(Input records)

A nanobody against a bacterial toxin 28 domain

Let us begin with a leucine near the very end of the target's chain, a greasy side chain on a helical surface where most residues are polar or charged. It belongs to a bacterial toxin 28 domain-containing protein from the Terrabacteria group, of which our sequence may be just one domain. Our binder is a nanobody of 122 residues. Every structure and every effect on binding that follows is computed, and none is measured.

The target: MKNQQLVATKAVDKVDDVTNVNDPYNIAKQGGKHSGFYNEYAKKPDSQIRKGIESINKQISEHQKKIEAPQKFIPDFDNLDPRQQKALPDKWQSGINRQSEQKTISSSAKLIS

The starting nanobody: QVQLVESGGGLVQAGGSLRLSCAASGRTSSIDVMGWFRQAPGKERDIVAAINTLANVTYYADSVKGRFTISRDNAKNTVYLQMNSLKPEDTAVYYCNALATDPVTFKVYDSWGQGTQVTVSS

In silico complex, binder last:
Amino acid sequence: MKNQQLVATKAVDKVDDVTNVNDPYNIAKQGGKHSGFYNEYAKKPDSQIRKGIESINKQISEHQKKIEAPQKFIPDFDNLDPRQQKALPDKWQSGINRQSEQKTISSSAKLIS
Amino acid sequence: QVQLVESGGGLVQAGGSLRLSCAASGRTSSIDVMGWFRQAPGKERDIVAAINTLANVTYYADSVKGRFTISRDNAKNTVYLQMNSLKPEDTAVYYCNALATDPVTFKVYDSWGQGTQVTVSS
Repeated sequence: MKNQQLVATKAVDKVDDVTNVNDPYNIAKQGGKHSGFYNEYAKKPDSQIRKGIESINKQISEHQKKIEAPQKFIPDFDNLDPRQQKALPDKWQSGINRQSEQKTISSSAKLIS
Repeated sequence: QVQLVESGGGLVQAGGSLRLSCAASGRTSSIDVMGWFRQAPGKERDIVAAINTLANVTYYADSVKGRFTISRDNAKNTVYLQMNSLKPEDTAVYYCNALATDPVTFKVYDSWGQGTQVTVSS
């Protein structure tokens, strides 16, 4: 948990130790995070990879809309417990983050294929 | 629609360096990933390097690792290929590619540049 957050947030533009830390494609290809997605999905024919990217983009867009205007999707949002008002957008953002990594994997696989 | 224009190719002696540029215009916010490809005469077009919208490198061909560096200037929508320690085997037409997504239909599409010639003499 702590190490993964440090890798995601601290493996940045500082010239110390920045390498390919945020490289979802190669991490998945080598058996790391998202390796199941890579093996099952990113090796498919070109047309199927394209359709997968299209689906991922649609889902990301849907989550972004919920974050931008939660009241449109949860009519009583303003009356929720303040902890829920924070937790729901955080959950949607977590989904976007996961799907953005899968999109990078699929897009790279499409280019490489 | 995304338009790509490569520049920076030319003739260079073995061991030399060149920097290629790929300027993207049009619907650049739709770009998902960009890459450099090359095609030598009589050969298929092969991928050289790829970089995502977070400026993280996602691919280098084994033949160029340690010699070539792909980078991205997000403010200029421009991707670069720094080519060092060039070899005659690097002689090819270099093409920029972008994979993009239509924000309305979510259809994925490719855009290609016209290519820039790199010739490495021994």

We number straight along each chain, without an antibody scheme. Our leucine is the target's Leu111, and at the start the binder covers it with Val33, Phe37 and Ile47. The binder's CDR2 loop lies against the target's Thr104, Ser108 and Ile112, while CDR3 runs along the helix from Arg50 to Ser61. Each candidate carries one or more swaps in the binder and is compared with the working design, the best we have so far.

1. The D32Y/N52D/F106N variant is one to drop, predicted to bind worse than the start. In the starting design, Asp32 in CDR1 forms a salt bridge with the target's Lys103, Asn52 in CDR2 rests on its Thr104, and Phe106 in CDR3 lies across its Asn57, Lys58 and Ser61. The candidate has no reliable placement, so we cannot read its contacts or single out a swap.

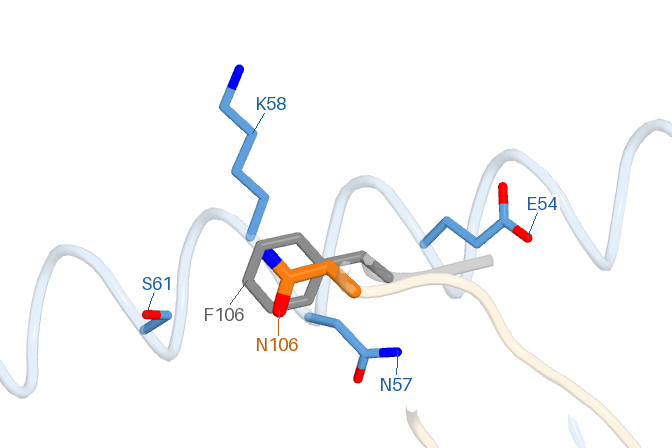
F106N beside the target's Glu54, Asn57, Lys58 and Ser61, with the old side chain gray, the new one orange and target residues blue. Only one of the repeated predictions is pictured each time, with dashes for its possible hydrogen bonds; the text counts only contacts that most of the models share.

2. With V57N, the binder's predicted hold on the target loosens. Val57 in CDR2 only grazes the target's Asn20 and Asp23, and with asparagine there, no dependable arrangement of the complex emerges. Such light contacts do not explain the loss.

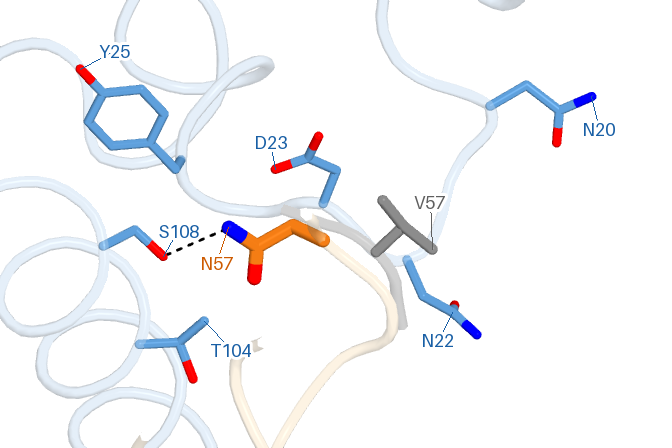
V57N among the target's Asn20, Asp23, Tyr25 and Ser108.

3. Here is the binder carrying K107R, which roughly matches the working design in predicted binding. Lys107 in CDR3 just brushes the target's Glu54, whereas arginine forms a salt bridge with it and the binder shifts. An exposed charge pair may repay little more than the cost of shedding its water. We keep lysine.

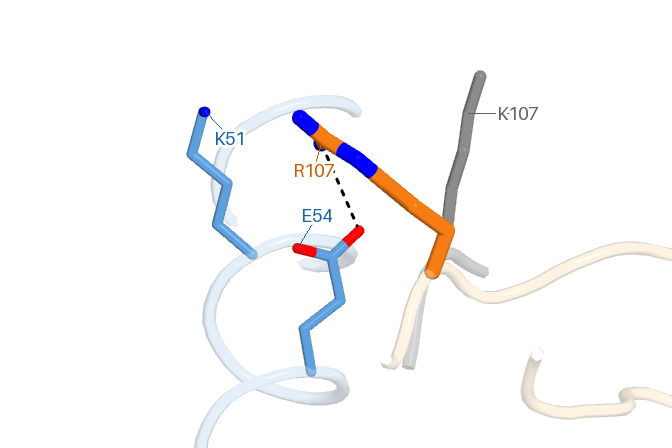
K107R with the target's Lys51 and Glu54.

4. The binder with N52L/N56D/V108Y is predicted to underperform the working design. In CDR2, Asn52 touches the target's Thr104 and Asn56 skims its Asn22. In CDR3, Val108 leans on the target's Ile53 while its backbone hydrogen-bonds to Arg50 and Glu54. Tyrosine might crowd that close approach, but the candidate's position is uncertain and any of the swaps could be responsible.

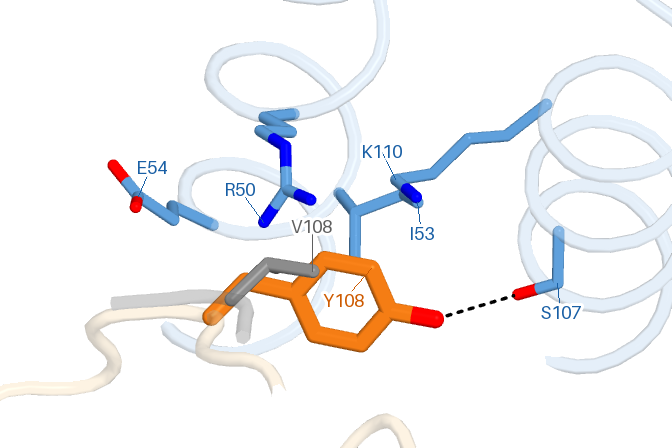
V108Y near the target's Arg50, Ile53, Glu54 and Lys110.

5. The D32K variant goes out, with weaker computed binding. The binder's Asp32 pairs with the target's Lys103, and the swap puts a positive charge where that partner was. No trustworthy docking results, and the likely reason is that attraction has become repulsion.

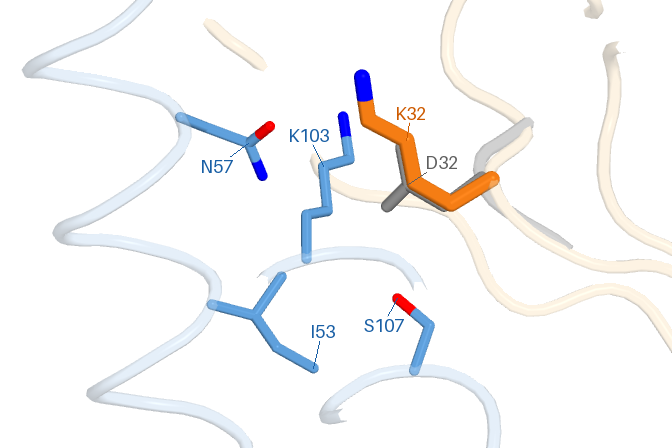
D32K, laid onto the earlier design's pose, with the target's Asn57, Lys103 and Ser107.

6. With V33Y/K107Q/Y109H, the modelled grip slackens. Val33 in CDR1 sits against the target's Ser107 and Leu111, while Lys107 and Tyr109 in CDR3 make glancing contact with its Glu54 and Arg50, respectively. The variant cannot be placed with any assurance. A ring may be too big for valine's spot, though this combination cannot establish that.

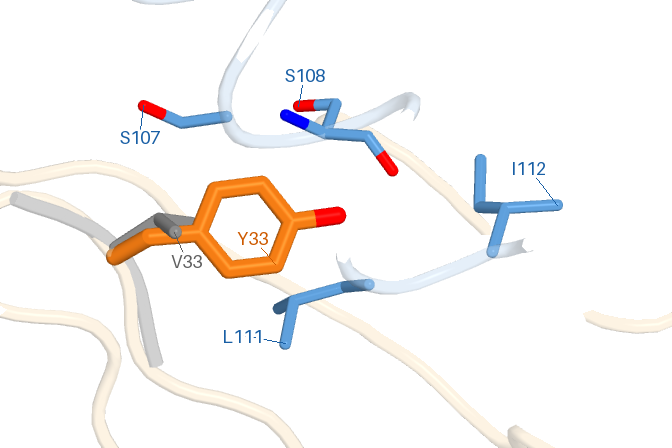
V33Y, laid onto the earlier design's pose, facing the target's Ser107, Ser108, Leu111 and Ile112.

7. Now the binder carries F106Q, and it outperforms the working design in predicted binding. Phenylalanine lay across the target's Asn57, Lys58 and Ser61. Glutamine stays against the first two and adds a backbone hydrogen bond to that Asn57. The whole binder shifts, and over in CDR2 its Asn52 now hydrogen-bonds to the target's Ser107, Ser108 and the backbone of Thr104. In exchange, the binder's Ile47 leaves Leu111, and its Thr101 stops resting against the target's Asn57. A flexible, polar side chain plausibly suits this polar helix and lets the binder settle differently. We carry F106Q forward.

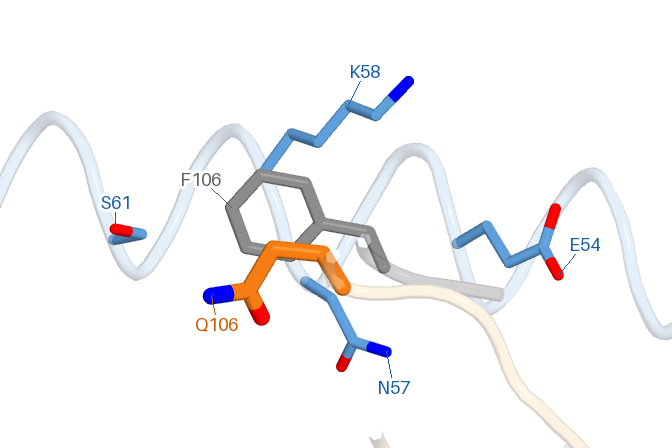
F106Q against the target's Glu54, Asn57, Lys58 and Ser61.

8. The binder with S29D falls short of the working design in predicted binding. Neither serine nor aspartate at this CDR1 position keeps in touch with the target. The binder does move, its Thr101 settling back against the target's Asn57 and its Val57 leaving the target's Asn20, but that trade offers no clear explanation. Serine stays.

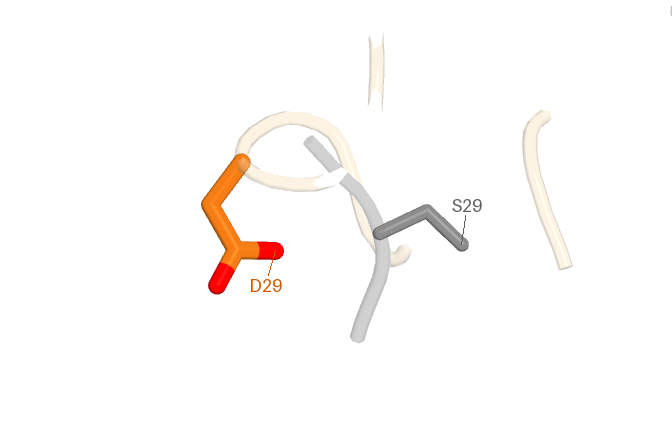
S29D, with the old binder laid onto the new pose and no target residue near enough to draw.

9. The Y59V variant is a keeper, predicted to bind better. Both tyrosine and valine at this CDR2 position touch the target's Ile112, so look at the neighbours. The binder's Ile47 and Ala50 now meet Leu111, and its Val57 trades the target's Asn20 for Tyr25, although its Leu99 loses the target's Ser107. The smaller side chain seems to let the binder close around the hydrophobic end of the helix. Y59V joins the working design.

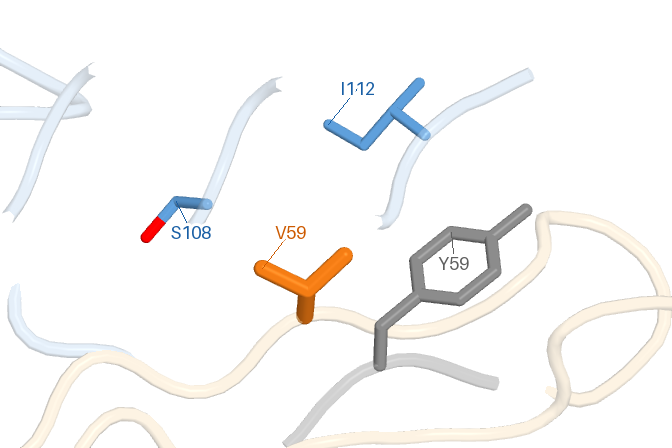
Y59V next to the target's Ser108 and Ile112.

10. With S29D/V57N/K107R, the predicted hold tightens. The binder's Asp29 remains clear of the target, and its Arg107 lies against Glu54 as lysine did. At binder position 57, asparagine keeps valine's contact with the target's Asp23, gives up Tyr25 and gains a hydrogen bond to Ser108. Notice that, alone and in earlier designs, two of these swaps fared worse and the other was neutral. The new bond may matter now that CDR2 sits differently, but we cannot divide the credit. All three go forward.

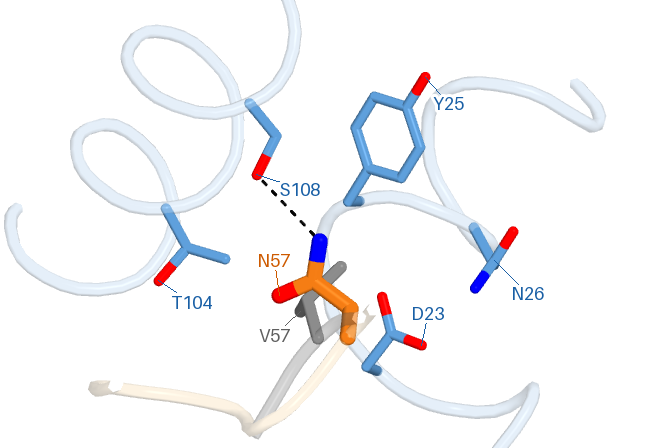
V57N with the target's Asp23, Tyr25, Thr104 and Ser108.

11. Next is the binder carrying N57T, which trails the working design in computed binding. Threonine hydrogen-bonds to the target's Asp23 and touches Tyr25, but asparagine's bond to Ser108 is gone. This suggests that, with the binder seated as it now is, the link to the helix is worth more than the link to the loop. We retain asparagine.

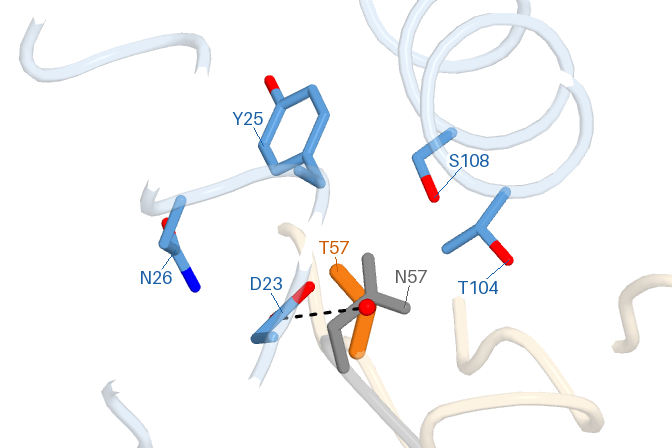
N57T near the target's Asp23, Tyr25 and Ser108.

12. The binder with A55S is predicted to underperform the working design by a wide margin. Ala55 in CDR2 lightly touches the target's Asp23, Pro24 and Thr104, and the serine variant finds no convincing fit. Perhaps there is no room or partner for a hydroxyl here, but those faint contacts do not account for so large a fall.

(End Input records)

* **Task to complete**
Would you give the number of lines of the data that include the string "starting"? Nothing else is wanted.

* **Response**
2